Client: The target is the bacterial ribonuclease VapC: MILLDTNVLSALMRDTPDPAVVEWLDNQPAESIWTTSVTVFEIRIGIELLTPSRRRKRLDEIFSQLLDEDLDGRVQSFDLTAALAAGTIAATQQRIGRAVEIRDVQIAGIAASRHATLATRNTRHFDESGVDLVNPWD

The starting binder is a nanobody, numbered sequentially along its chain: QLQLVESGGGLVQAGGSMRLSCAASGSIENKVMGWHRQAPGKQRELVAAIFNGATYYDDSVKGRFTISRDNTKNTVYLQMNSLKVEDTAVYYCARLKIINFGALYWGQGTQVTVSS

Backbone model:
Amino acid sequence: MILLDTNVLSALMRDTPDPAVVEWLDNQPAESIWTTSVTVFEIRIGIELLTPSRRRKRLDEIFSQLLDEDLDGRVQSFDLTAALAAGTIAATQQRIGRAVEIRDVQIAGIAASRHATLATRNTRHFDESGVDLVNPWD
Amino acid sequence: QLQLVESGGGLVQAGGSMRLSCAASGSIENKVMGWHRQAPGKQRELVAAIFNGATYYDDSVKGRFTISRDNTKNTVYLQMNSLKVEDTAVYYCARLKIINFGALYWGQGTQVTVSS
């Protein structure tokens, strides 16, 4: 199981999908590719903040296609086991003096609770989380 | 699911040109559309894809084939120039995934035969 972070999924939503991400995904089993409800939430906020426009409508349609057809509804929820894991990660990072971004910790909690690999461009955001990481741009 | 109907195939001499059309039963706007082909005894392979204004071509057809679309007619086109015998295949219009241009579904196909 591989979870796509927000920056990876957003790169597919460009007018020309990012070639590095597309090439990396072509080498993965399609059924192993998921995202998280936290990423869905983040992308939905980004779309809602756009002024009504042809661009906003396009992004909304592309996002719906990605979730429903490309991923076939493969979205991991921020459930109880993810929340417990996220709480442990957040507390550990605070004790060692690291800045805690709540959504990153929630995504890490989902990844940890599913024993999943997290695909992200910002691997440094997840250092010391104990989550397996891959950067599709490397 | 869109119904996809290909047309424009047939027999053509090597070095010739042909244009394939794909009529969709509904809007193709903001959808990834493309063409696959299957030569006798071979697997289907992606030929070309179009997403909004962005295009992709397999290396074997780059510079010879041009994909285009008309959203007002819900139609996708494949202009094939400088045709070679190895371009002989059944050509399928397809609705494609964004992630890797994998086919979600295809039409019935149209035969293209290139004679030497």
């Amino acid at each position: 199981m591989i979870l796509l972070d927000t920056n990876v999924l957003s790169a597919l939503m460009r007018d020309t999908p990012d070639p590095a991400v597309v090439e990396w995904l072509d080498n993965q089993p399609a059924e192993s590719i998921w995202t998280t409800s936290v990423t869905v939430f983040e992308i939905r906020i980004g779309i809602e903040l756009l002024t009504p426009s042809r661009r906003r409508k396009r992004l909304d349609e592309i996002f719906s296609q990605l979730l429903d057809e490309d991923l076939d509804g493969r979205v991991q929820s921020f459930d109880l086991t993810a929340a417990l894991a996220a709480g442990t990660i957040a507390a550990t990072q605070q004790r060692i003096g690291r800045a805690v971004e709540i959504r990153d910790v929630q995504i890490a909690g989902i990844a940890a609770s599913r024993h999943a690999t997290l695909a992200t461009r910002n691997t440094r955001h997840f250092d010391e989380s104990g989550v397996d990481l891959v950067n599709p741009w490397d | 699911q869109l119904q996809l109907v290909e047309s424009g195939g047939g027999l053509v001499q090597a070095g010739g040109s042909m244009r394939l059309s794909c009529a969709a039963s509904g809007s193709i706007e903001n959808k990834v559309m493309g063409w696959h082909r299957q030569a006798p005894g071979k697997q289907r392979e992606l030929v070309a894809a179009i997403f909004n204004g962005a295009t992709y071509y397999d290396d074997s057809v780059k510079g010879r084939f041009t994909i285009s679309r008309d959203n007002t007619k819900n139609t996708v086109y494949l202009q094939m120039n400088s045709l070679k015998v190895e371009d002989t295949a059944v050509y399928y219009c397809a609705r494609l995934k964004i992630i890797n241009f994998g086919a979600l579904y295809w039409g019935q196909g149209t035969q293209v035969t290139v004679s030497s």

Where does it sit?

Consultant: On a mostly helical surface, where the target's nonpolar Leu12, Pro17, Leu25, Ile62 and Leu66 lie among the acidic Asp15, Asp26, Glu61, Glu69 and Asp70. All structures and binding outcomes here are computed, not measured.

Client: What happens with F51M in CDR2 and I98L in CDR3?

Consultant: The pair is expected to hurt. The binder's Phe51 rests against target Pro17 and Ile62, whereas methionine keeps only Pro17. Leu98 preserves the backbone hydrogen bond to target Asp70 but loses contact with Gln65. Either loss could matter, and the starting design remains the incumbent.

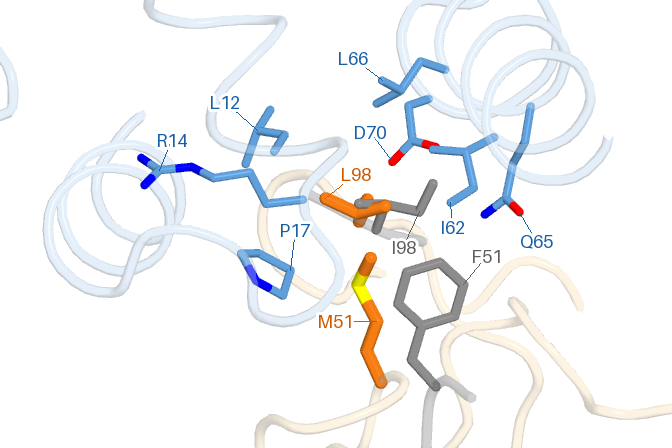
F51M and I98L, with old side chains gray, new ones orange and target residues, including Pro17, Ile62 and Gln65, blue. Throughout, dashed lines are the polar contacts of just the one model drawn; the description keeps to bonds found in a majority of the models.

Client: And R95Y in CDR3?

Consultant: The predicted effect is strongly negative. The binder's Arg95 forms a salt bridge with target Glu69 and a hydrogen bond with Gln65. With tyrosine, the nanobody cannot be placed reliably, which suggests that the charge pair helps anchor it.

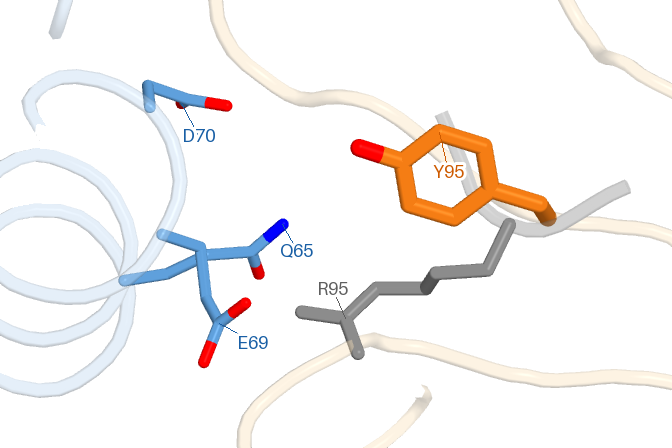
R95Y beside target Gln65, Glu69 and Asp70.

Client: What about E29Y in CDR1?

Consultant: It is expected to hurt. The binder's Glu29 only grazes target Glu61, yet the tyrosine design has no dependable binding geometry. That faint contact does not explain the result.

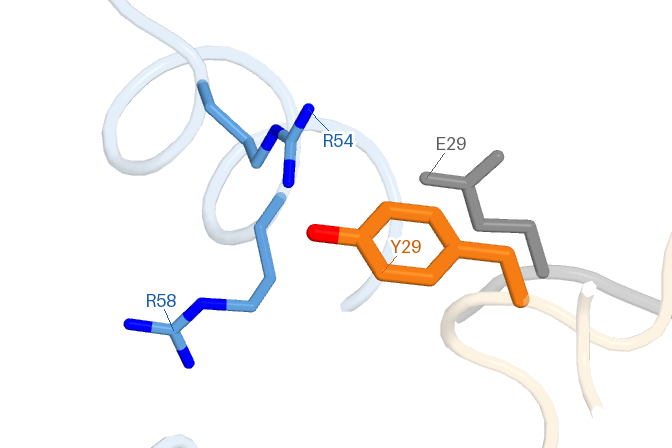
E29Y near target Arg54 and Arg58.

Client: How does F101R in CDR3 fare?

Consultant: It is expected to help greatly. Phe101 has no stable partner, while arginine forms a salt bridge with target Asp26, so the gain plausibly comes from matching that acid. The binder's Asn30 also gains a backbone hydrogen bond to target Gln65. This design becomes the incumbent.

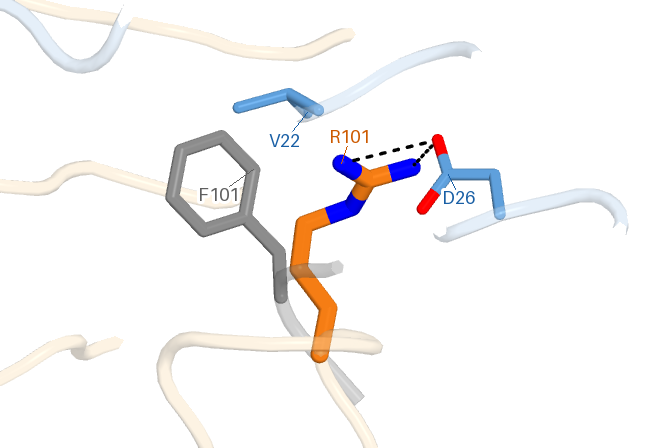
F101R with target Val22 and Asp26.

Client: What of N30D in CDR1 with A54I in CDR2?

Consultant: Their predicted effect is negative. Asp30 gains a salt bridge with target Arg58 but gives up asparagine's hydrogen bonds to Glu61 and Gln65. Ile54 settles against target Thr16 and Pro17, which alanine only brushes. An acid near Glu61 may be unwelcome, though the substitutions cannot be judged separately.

------------

* **Problem statement**
Please report every line of the listing that contains the string "near".

* **Answer space**
E29Y near target Arg54 and Arg58.
Consultant: Their predicted effect is negative. Asp30 gains a salt bridge with target Arg58 but gives up asparagine's hydrogen bonds to Glu61 and Gln65. Ile54 settles against target Thr16 and Pro17, which alanine only brushes. An acid near Glu61 may be unwelcome, though the substitutions cannot be judged separately.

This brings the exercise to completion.